### Task statement
From the entries below, return exactly the lines beginning at the one that contains "# Replacements in" and ending at the one that contains "A methionine at", both of them included, and only those lines.

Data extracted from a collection
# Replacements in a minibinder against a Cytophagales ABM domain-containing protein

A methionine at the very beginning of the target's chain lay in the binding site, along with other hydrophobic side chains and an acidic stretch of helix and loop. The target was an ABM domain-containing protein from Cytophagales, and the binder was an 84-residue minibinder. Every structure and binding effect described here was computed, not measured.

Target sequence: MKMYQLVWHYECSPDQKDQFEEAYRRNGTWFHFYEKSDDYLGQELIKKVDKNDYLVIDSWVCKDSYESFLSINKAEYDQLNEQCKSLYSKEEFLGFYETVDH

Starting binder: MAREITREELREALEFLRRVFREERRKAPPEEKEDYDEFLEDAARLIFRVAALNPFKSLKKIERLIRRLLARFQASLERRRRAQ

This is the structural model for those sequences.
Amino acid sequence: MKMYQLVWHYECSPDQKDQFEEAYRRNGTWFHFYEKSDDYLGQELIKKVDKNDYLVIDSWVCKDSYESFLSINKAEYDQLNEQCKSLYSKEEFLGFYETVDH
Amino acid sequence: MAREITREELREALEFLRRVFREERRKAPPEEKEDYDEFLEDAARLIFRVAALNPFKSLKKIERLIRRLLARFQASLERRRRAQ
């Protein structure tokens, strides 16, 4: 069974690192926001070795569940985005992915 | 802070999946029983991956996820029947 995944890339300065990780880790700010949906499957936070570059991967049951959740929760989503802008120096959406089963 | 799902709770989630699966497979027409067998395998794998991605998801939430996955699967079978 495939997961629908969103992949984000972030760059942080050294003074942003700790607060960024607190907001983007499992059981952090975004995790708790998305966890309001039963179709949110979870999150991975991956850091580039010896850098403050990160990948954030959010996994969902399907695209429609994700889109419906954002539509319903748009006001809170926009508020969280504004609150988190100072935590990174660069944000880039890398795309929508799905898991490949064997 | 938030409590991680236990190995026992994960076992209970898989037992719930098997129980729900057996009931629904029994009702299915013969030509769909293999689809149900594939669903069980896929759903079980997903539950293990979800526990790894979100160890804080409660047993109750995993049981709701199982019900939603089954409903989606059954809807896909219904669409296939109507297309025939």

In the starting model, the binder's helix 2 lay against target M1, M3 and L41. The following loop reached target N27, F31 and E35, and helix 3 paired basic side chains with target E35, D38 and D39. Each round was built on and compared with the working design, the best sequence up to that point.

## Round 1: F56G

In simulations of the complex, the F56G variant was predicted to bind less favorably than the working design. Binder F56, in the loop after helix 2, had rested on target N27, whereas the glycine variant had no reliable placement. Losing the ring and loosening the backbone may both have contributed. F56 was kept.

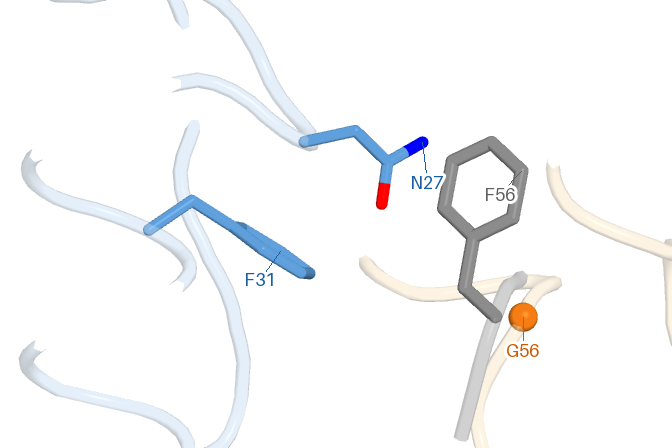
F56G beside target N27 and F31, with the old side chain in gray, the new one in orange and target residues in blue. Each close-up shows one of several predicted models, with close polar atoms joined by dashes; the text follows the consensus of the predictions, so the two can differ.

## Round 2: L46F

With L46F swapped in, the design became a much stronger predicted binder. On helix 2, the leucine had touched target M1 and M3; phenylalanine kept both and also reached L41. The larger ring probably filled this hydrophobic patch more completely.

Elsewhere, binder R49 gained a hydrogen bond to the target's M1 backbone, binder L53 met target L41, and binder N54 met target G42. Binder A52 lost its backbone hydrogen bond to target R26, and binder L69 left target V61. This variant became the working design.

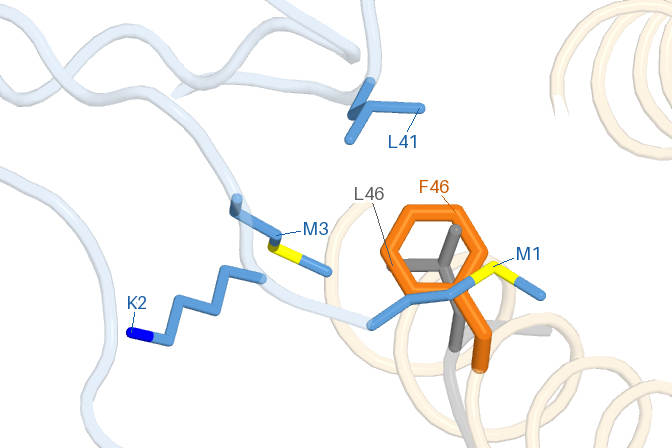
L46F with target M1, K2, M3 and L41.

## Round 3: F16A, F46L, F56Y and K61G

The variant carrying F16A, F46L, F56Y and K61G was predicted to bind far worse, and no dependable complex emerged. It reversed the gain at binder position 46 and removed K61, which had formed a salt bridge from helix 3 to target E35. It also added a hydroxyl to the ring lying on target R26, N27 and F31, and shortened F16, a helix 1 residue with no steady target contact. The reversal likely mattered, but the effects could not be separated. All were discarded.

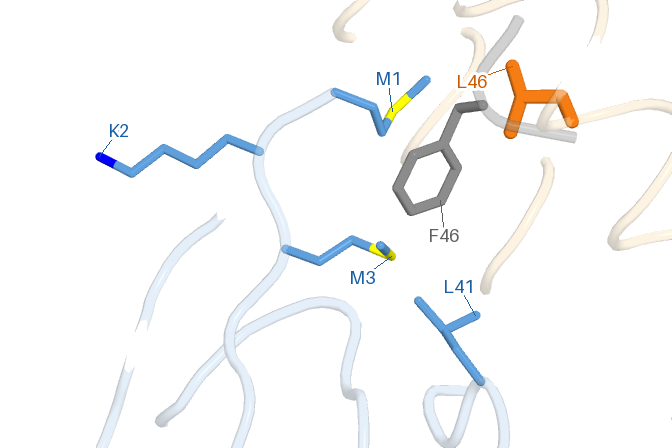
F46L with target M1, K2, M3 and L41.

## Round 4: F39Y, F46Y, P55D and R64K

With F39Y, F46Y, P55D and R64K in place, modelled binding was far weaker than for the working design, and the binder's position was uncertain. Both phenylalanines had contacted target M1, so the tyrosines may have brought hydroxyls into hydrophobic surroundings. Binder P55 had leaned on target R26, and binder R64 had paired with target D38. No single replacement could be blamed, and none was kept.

* * *

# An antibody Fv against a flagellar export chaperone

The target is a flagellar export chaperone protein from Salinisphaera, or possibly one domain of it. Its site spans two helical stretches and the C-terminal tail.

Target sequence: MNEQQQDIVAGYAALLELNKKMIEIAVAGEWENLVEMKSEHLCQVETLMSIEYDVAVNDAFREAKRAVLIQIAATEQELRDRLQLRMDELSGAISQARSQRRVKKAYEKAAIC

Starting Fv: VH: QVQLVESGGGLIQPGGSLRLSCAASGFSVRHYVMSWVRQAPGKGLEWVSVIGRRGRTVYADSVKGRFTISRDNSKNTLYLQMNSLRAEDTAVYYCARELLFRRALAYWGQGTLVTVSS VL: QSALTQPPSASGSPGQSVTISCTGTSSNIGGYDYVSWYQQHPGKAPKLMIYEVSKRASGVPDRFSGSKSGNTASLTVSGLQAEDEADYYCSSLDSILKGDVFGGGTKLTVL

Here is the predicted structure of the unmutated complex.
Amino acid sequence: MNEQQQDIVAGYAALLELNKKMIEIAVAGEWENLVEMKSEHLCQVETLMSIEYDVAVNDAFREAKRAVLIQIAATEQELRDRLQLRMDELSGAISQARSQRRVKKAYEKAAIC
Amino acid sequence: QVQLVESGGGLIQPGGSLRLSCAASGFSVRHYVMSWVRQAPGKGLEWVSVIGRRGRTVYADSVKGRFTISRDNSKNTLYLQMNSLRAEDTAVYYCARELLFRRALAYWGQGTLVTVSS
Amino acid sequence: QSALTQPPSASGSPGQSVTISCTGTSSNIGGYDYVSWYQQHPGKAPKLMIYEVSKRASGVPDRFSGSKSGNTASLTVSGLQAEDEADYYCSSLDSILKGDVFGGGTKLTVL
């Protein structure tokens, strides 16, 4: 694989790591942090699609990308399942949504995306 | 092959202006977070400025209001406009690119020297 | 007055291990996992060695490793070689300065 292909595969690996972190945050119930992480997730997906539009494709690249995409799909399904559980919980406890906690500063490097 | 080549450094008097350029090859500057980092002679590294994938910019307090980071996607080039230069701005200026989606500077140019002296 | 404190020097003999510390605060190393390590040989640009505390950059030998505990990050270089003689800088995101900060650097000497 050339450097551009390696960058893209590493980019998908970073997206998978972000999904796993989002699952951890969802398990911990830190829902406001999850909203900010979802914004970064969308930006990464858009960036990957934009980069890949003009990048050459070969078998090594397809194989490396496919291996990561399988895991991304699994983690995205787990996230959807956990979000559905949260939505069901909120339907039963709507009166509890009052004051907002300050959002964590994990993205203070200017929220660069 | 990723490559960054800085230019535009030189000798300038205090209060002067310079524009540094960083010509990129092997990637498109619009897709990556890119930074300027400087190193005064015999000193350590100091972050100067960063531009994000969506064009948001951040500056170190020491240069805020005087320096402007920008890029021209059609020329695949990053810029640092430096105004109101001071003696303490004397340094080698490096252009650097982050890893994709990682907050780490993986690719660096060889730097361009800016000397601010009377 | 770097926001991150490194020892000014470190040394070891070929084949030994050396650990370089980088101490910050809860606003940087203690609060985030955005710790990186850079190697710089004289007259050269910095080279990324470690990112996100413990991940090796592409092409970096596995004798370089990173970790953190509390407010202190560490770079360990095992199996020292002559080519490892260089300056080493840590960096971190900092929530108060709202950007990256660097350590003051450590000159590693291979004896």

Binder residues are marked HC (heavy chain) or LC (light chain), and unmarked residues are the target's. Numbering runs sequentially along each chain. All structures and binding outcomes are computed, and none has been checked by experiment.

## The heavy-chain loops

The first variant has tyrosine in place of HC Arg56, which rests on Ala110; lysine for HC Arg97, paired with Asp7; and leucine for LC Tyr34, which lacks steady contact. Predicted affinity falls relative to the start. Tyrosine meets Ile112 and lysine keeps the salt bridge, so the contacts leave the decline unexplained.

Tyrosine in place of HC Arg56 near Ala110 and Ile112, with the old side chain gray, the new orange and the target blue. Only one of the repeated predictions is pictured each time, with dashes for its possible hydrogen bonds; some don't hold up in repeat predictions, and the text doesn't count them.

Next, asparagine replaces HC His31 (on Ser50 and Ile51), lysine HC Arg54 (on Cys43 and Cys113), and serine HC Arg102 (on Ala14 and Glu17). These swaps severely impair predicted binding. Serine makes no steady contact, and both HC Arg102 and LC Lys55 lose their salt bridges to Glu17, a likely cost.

### Task solution
# Replacements in a minibinder against a Cytophagales ABM domain-containing protein

A methionine at the very beginning of the target's chain lay in the binding site, along with other hydrophobic side chains and an acidic stretch of helix and loop. The target was an ABM domain-containing protein from Cytophagales, and the binder was an 84-residue minibinder. Every structure and binding effect described here was computed, not measured.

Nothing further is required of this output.